Występował na 100% jako 389-2, -3 i -4. Skarbnicą wiedzy o RPL, LL , RPLxi i SP były katalogi Rudiego Hegera z tamtych lat. Rudi był wtedy największym dystrybutorem Sage w Europie. Kiedyś dostałem taki katalog w ś.p. Ochotce 102 na Grochowskiej w Warszawie. Były w nim opisane wszystkie fabryczne wędki, ale także wszystkie blanki, w tym takie, których sami nie zbroili. To masz Mysha budżetowego LL. Jest gdzieś za wielką wodą jeszcze ( jako zbrojony na blanku) do kupienia, ale jak doliczyć cło, wysyłkę i inne duperele, to koszt wyjdzie dość absurdalny. Ja niestety dotąd tylko na blanku VPS (486-3). Nie tylko mi bardzo leży w tej długości, ale też bardzo świetnie ubrany. Przelotki Hopkinsa jak w LL, uchwyt też z LL, ale z bardzo ciemnym (jakiś heban?) insertem, który nawet wydaje się bardziej pasujący do koloru blanku. Mój był zamówiony w Taimen, niestety nie wiem, w którym roku. Odkupiłem go od pierwszego właściciela jako praktycznie nieużywany. Może ktoś wie, kto zbroił wtedy (czyli po 2000 r.) blanki dla Taimen? Dodam, że zbrojenie wykonane naprawdę ekstra.

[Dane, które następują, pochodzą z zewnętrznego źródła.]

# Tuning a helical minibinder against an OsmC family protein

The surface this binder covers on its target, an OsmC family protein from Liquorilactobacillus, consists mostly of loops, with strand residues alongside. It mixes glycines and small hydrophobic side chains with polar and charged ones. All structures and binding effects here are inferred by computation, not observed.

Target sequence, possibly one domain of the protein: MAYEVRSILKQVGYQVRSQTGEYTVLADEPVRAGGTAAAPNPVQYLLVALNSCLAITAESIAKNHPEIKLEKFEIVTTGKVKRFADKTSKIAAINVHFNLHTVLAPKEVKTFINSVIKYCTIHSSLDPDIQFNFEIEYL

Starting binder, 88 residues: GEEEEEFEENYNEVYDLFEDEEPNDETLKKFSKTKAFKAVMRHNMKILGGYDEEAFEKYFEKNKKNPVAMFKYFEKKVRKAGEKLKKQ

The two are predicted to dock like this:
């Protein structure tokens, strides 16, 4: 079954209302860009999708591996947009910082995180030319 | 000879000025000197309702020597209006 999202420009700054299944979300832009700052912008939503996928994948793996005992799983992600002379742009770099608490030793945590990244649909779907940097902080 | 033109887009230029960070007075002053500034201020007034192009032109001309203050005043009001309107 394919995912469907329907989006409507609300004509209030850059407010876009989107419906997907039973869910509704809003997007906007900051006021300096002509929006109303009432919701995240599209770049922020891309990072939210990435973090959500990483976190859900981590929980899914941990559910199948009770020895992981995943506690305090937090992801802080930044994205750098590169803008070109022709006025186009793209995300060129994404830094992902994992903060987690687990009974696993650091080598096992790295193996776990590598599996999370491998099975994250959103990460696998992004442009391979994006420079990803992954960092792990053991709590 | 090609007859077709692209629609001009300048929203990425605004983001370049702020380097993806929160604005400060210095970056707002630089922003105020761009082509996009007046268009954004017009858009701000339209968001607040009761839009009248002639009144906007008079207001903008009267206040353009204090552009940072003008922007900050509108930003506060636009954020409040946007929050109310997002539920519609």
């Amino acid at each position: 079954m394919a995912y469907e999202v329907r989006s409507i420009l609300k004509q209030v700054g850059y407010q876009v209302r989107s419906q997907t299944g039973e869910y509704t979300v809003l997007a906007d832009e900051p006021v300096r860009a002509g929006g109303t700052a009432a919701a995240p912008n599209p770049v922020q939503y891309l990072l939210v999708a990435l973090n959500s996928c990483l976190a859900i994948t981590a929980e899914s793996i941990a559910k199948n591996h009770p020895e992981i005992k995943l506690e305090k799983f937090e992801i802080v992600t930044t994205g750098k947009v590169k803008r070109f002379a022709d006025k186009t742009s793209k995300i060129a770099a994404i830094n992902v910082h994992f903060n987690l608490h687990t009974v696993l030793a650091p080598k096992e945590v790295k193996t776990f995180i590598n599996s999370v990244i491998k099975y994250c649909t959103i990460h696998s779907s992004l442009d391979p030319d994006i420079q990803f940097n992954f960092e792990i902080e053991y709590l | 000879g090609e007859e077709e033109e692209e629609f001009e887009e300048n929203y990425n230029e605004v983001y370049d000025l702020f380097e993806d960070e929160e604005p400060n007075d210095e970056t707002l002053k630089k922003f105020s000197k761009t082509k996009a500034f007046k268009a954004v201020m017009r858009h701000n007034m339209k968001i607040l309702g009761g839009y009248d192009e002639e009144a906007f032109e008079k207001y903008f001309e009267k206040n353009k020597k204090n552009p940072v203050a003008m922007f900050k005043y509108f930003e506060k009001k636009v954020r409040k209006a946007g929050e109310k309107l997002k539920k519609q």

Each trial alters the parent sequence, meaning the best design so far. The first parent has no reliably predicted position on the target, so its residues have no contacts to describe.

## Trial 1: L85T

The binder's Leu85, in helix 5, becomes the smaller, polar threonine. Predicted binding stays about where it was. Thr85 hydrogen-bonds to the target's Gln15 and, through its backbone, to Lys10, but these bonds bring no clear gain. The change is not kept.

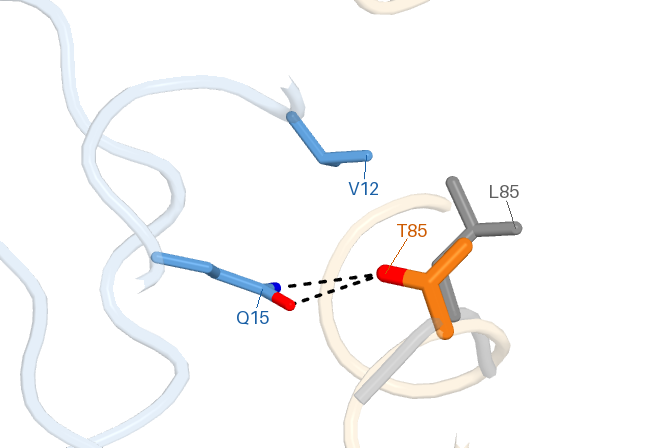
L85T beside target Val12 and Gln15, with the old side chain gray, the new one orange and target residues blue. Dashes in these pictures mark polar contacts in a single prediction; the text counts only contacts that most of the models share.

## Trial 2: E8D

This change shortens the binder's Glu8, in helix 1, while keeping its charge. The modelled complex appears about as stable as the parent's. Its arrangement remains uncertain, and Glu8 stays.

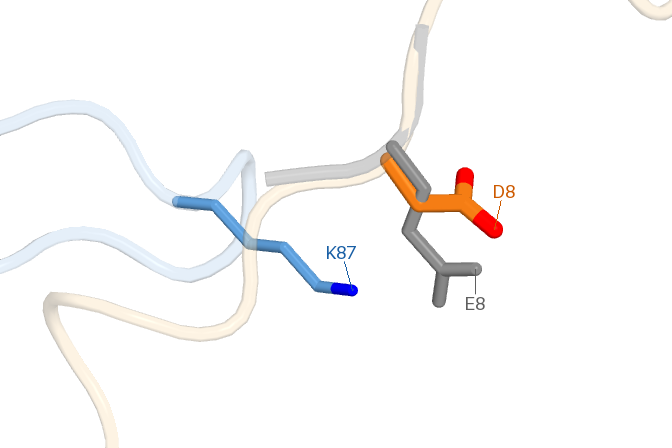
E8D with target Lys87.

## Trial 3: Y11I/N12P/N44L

Jaxon, Konger, Dragon vs Wychwood, Leeda, Vision
#61 ONLINE
Napisano 12 grudzień 2018 - 18:28
#62 OFFLINE
Napisano 12 grudzień 2018 - 21:36
Użytkownik mack edytował ten post 12 grudzień 2018 - 21:37
#63 OFFLINE
Napisano 13 grudzień 2018 - 09:03
VPS Light to blank LL
VPS to blank RPL jak się nie mylę.
#64 OFFLINE
Napisano 13 grudzień 2018 - 09:48
No tak, ty przecież też nasz tego 389-3
Z jaką linką, waszym zdaniem, się lubią najbardziej? Bo jeśli chodzi o mnie, to próbowałem wielu, ale zawsze wracałem do Cortlanda Lazerline wf4f. Stareńka jest ta linka, ale że od dłuższego czasu niewiele łowię tak delikatnym sprzętem, to ciągle w dobrej kondycji...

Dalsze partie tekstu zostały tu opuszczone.